Meeting attaqué à Jaxaay : les trois versions du prévenu qui ont semé le doute au tribunal

Présenté comme l’un des participants à l’attaque d’une manifestation politique organisée par le maire de Keur Massar Sud, J. M. Diatta a soutenu n’avoir voulu que secourir une vieille dame. Mais selon L’Observateur, ses différentes déclarations devant les policiers et les magistrats ont fragilisé sa défense.

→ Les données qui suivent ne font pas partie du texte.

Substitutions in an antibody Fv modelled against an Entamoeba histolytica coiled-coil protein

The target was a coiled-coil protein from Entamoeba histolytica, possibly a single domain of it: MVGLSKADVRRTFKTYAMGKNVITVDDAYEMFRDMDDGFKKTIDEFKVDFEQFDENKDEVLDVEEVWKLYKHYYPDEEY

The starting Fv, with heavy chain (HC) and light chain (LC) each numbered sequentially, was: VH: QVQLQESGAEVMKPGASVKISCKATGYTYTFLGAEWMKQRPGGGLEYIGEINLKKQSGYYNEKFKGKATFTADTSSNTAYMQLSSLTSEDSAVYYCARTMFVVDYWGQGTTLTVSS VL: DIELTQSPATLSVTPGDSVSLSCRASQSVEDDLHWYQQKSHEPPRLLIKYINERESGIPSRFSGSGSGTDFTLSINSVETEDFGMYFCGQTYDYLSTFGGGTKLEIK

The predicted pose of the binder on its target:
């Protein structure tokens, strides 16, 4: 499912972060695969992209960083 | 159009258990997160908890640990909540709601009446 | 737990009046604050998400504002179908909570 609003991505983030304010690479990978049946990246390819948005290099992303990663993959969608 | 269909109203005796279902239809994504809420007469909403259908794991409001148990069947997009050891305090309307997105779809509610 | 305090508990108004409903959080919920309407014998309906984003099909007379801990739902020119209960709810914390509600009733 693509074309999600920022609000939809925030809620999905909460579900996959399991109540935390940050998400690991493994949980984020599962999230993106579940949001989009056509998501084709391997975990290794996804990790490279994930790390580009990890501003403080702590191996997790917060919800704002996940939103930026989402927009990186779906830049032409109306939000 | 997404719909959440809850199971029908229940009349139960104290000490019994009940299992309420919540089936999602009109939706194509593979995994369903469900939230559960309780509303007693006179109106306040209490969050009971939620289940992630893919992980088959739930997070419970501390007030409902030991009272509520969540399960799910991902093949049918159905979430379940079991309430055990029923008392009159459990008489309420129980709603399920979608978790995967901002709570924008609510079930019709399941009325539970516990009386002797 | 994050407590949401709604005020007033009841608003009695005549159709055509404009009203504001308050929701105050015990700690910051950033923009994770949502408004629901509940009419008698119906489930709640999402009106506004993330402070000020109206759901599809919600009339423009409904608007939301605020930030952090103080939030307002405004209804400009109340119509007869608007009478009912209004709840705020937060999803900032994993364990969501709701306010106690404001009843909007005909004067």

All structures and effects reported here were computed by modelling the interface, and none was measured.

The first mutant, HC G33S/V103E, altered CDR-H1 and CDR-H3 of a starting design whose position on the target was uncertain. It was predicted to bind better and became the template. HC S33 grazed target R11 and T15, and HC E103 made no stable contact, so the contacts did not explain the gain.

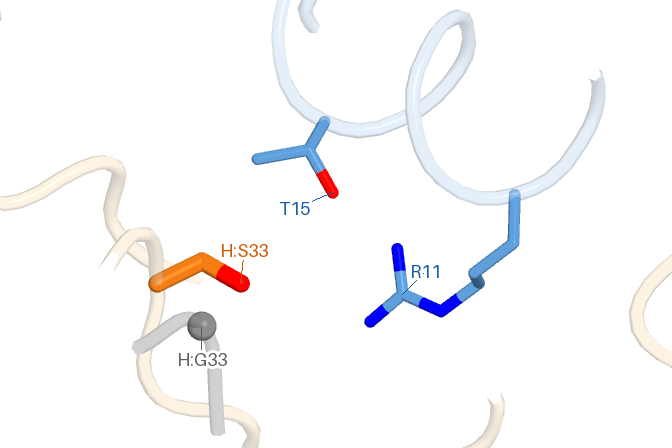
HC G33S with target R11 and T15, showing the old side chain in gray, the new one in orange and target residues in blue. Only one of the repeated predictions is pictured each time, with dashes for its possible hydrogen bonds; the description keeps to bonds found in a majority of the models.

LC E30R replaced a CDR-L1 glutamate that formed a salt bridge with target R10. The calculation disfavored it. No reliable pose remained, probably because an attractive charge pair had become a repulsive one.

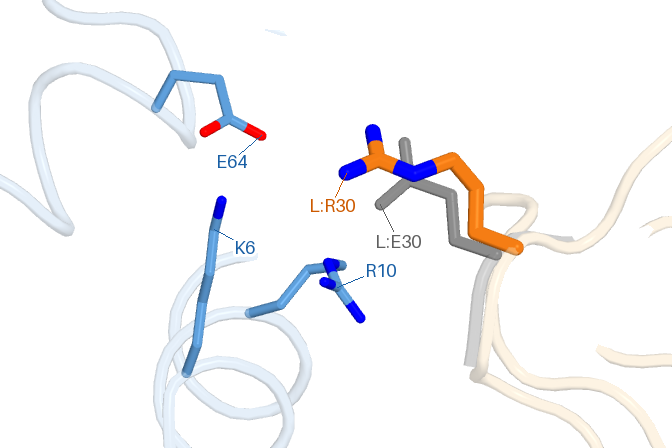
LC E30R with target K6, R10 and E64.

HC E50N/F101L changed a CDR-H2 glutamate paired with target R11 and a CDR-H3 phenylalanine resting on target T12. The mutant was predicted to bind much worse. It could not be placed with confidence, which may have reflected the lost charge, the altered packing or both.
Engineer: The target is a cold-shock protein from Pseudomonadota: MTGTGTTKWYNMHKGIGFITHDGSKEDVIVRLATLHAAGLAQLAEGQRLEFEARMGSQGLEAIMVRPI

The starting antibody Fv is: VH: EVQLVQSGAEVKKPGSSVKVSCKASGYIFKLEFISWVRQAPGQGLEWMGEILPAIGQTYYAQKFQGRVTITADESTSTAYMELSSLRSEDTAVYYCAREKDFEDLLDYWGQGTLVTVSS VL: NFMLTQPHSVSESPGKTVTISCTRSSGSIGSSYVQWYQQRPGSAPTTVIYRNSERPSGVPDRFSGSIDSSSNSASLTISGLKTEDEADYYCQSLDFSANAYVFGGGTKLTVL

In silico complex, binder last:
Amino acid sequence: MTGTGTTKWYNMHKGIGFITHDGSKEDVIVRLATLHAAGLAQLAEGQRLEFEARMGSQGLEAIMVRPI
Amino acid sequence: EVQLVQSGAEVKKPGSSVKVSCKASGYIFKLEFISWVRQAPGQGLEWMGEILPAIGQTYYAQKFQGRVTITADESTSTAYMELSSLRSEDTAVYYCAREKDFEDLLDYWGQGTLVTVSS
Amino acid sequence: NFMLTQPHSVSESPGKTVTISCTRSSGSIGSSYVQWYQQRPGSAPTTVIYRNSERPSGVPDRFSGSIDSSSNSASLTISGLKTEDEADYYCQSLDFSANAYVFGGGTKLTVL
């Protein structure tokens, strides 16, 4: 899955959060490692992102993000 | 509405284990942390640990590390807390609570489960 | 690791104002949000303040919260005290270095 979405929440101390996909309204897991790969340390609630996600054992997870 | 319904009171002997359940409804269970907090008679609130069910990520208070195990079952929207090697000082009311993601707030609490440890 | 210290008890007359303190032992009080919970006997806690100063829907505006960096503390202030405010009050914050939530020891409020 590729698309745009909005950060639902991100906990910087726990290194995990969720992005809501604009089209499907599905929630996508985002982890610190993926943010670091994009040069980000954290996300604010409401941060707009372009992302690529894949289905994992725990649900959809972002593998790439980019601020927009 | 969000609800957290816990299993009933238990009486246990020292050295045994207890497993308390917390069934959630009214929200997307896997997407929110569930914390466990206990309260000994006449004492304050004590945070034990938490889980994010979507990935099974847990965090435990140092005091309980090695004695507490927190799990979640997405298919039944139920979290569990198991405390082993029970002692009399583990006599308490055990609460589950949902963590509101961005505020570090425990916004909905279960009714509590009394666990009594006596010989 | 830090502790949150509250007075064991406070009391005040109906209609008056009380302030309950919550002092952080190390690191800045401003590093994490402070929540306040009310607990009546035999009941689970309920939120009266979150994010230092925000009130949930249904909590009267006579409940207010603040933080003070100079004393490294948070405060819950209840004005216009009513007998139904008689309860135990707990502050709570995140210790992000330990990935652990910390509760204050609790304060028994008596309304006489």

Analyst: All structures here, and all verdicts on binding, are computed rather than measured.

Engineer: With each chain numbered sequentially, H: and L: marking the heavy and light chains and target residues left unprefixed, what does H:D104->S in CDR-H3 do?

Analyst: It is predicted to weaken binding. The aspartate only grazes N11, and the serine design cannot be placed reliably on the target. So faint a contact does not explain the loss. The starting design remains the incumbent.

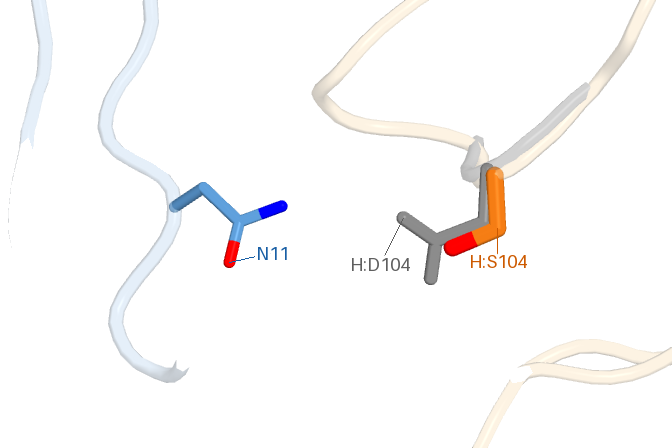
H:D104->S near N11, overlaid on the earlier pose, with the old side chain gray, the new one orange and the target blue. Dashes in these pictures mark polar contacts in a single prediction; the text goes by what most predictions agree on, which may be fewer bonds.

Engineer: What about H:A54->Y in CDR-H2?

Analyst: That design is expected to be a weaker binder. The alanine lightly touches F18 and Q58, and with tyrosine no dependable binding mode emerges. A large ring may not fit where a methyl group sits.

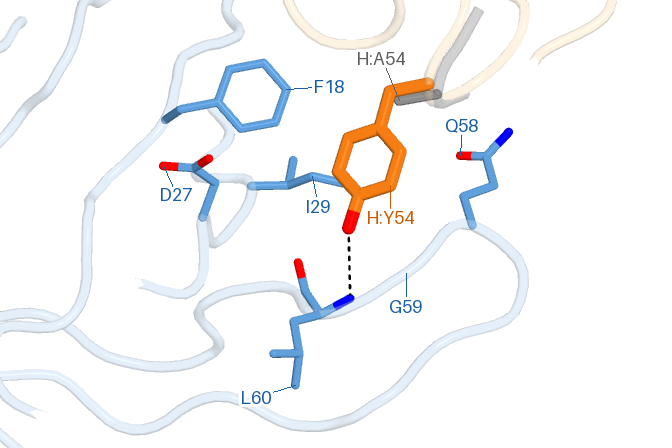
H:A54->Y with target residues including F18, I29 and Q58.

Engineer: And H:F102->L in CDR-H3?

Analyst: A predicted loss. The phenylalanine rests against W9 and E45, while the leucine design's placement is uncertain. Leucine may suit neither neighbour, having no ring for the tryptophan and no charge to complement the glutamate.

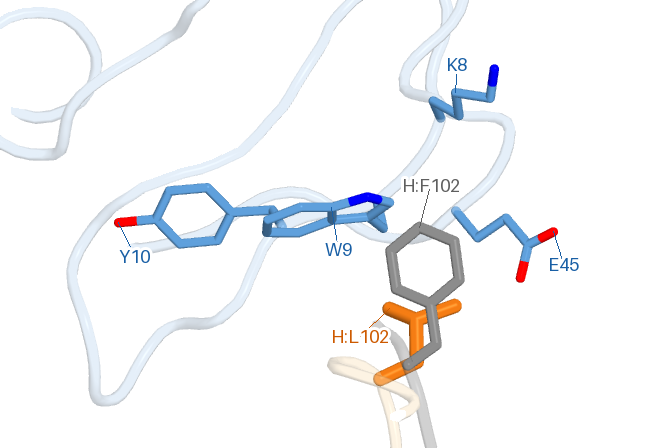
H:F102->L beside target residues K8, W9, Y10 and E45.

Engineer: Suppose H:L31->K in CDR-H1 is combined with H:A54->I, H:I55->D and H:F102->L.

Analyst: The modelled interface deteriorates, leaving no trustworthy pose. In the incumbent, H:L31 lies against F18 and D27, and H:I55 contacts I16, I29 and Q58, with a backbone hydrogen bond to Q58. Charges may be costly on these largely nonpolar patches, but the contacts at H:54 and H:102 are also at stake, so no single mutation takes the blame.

Un jeune homme poursuivi après l’attaque
 
Âgé de 20 ans et domicilié à Jaxaay, J. M. Diatta se trouvait sous mandat de dépôt depuis le 14 juillet.
 
Il était poursuivi pour association de malfaiteurs et tentative de vol sur les chemins publics au préjudice d’une dame identifiée par les initiales N. D. Sow.
 
Le principal témoin de l’affaire, Mouhamed Bilal Diatta, maire de Keur Massar Sud et organisateur de la manifestation politique attaquée, ne s’est pas présenté à l’ouverture du procès.
 
Le prévenu affirme avoir voulu secourir une dame
 
À la barre, J. M. Diatta a nié avoir participé à l’attaque. Il a déclaré s’être rendu à Jaxaay pour visiter sa petite amie, dont le domicile se situait à proximité du lieu de la manifestation.
 
Après s’être mêlé à la foule, il serait parti acheter à manger dans une gargote voisine. À son retour, il aurait entendu des cris et découvert une vieille dame agressée par des jeunes armés.
 
Il soutient être intervenu pour lui porter secours. Les assaillants se seraient alors retournés contre lui et lui auraient lancé des pierres.
 
Des déclarations différentes consignées dans le dossier
 
Cette version n’a pas convaincu le parquet. Le procureur lui a rappelé qu’au commissariat, il aurait tenu des propos différents.
 
Selon le procès-verbal évoqué à l’audience, J. M. Diatta aurait expliqué qu’il était parti acheter un repas lorsqu’il avait aperçu un ami poursuivi par la foule et présenté comme un malfaiteur. Il serait alors intervenu pour faciliter sa fuite.
 
Le prévenu a nié avoir fait une telle déclaration.
 
Le président du tribunal lui a ensuite opposé une troisième version contenue dans le dossier. Dans celle-ci, le jeune homme aurait affirmé être intervenu pour secourir la mère de sa petite amie, récemment opérée, après l’attaque des participants au meeting.
 
Le téléphone caché intrigue les magistrats
 
J. M. Diatta a également reconnu avoir demandé à sa petite amie de dissimuler son téléphone portable dans ses sous-vêtements.
 
Il a expliqué avoir pris cette précaution pour éviter que l’appareil ne soit volé dans la confusion. Cette justification n’a pas dissipé les interrogations des magistrats.
 
Une question est notamment restée en suspens : comment le maire organisateur avait-il pu l’identifier comme l’un des agresseurs s’il s’était uniquement consacré à secourir une victime ?
 
La défense accuse le maire d’avoir joué au policier
 
L’avocat du prévenu a estimé que le dossier reposait davantage sur des soupçons que sur des preuves matérielles.
 
Il a soutenu que les premières investigations évoquaient seulement un éventuel soutien apporté à un individu en fuite. Selon lui, l’exploitation du téléphone de son client n’aurait révélé aucun échange permettant de l’associer aux auteurs de l’attaque.
 
Le conseil a accusé le maire Bilal Diatta de s’être substitué aux enquêteurs en désignant lui-même le jeune homme comme suspect. Il a demandé sa relaxe pure et simple.
 
Relaxé pour association de malfaiteurs, condamné pour tentative de vol
 
Le tribunal n’a pas retenu l’association de malfaiteurs contre J. M. Diatta.
 
Il l’a toutefois déclaré coupable de tentative de vol sur les chemins publics et condamné à trois mois d’emprisonnement assortis du sursis.
 
Cette peine lui a permis d’éviter un retour en prison.